:: Data to use

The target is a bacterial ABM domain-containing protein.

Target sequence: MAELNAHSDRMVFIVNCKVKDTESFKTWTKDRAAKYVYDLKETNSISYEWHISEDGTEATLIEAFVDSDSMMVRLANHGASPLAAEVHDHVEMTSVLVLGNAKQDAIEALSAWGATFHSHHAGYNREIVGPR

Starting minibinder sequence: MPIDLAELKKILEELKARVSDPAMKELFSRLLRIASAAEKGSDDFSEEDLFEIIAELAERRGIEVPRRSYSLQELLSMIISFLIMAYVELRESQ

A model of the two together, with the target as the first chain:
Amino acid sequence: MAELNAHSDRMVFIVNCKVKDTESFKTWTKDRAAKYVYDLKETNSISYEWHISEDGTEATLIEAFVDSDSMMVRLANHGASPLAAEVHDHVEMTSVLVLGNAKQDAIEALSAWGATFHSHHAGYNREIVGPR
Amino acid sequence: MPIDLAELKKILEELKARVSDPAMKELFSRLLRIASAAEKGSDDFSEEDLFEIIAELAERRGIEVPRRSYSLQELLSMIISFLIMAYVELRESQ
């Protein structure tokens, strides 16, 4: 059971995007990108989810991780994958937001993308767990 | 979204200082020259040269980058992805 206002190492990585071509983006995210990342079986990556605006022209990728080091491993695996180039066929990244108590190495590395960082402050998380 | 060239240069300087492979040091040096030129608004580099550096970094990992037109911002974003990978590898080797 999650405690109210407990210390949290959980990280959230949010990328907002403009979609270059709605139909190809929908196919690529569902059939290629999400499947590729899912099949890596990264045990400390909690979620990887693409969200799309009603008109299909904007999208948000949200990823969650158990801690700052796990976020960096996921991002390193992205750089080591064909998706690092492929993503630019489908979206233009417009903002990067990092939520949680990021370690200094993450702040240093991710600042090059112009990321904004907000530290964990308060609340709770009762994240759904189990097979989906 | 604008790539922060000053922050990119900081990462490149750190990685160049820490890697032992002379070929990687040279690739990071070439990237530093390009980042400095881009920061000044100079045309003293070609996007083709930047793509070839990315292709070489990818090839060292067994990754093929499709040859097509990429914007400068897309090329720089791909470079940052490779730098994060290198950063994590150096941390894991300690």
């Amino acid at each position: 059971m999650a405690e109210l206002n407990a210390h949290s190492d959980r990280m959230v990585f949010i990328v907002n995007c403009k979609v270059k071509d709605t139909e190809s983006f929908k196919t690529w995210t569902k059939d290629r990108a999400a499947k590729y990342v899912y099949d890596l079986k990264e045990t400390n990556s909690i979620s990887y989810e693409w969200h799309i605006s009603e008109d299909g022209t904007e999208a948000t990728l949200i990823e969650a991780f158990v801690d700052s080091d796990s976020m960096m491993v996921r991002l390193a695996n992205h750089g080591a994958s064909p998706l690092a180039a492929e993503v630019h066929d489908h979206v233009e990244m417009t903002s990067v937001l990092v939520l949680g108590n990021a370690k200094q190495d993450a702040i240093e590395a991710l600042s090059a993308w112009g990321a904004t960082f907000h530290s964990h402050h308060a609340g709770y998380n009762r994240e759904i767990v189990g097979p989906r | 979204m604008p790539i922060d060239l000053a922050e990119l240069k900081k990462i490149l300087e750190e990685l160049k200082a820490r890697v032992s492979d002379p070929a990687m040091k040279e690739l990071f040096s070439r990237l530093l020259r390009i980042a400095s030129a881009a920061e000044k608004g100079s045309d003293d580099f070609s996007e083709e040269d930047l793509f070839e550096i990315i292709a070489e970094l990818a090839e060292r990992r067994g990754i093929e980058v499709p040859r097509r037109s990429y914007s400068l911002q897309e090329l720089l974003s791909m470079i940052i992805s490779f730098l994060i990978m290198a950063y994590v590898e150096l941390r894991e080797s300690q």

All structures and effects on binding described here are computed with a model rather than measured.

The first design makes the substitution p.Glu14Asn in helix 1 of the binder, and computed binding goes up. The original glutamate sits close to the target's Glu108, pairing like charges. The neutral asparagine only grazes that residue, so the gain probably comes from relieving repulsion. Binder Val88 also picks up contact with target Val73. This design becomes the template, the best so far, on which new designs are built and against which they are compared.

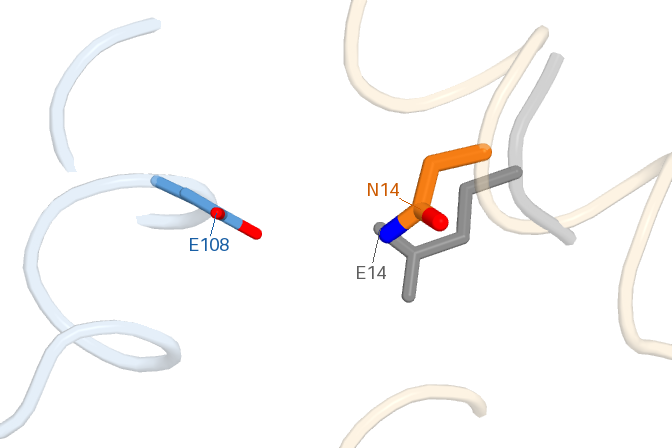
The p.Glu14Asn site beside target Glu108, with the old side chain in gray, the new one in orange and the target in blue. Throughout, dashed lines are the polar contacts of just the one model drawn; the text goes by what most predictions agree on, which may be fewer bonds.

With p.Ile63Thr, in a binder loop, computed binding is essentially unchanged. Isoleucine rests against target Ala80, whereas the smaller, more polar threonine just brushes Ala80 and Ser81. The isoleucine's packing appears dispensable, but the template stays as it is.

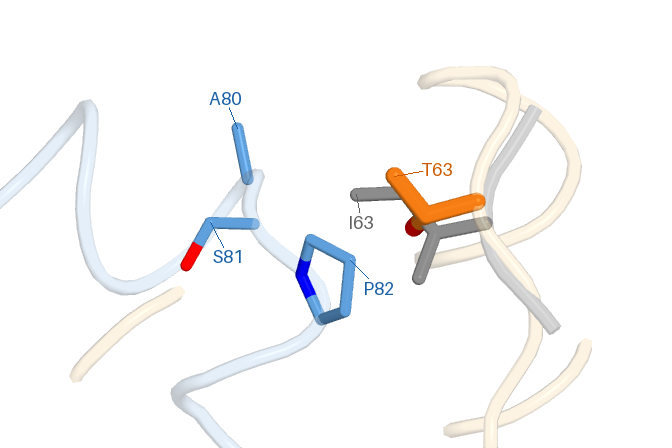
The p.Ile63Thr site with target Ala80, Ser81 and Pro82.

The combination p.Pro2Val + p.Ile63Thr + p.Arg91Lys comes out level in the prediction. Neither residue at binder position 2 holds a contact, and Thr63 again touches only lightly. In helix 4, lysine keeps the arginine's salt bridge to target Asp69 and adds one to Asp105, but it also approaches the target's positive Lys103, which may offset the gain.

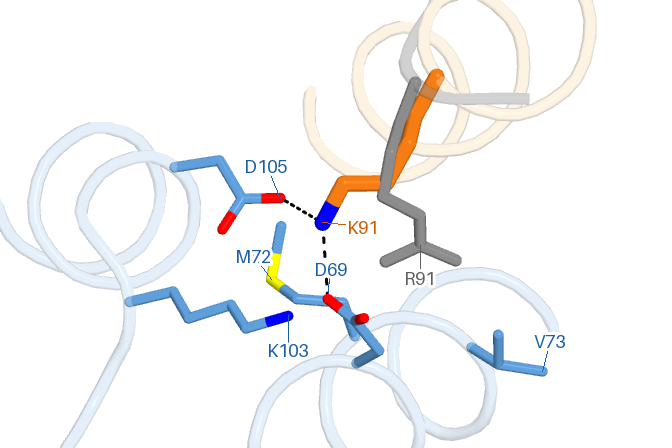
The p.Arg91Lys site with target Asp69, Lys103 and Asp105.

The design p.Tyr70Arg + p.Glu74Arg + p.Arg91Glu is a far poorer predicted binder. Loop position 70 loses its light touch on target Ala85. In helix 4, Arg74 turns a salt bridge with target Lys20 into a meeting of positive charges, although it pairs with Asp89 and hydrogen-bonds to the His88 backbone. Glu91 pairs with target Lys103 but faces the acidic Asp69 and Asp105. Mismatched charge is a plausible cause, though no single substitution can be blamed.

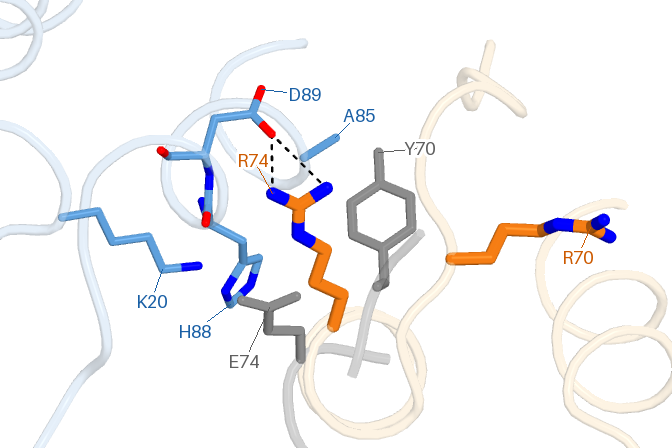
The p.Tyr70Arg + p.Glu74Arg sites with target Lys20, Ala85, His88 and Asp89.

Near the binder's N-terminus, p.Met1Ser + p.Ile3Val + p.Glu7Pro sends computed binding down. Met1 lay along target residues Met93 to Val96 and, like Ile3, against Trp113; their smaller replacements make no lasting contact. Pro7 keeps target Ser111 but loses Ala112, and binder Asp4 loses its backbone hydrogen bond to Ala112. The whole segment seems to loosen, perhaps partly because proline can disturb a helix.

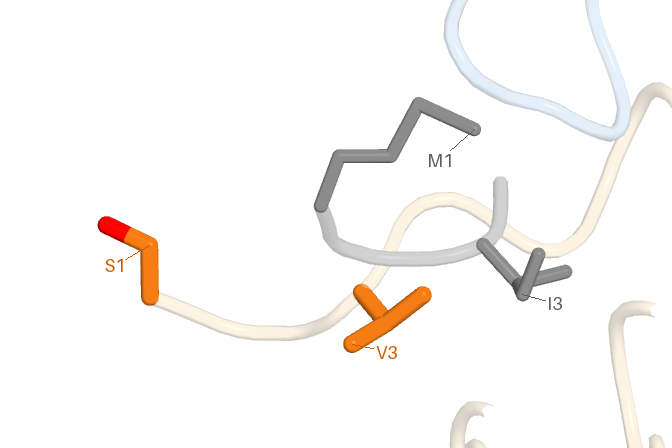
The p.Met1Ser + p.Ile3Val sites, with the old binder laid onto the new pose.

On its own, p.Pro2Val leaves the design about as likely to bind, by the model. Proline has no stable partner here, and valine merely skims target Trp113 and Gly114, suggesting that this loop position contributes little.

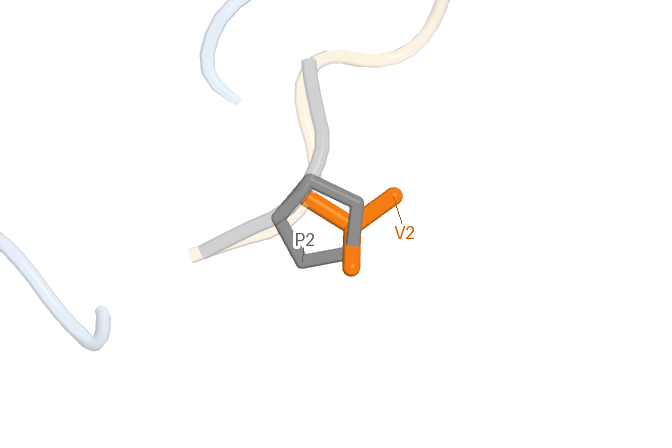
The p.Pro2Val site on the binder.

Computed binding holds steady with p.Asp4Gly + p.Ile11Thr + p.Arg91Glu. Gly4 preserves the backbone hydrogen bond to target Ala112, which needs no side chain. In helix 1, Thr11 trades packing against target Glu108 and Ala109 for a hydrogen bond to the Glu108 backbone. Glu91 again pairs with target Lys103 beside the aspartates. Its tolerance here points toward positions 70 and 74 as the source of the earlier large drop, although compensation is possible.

::::

■ Task
Where does "MPIDLAELKKILEELKARVSDPAMKELFSRLLRIASAAEKGSDDFSEEDLFEIIAELAERRGIEVPRRSYSLQELLSMIISFLIMAYVELRESQ" appear in the records above? Copy every line that has it.

■ Answer space
Starting minibinder sequence: MPIDLAELKKILEELKARVSDPAMKELFSRLLRIASAAEKGSDDFSEEDLFEIIAELAERRGIEVPRRSYSLQELLSMIISFLIMAYVELRESQ
Amino acid sequence: MPIDLAELKKILEELKARVSDPAMKELFSRLLRIASAAEKGSDDFSEEDLFEIIAELAERRGIEVPRRSYSLQELLSMIISFLIMAYVELRESQ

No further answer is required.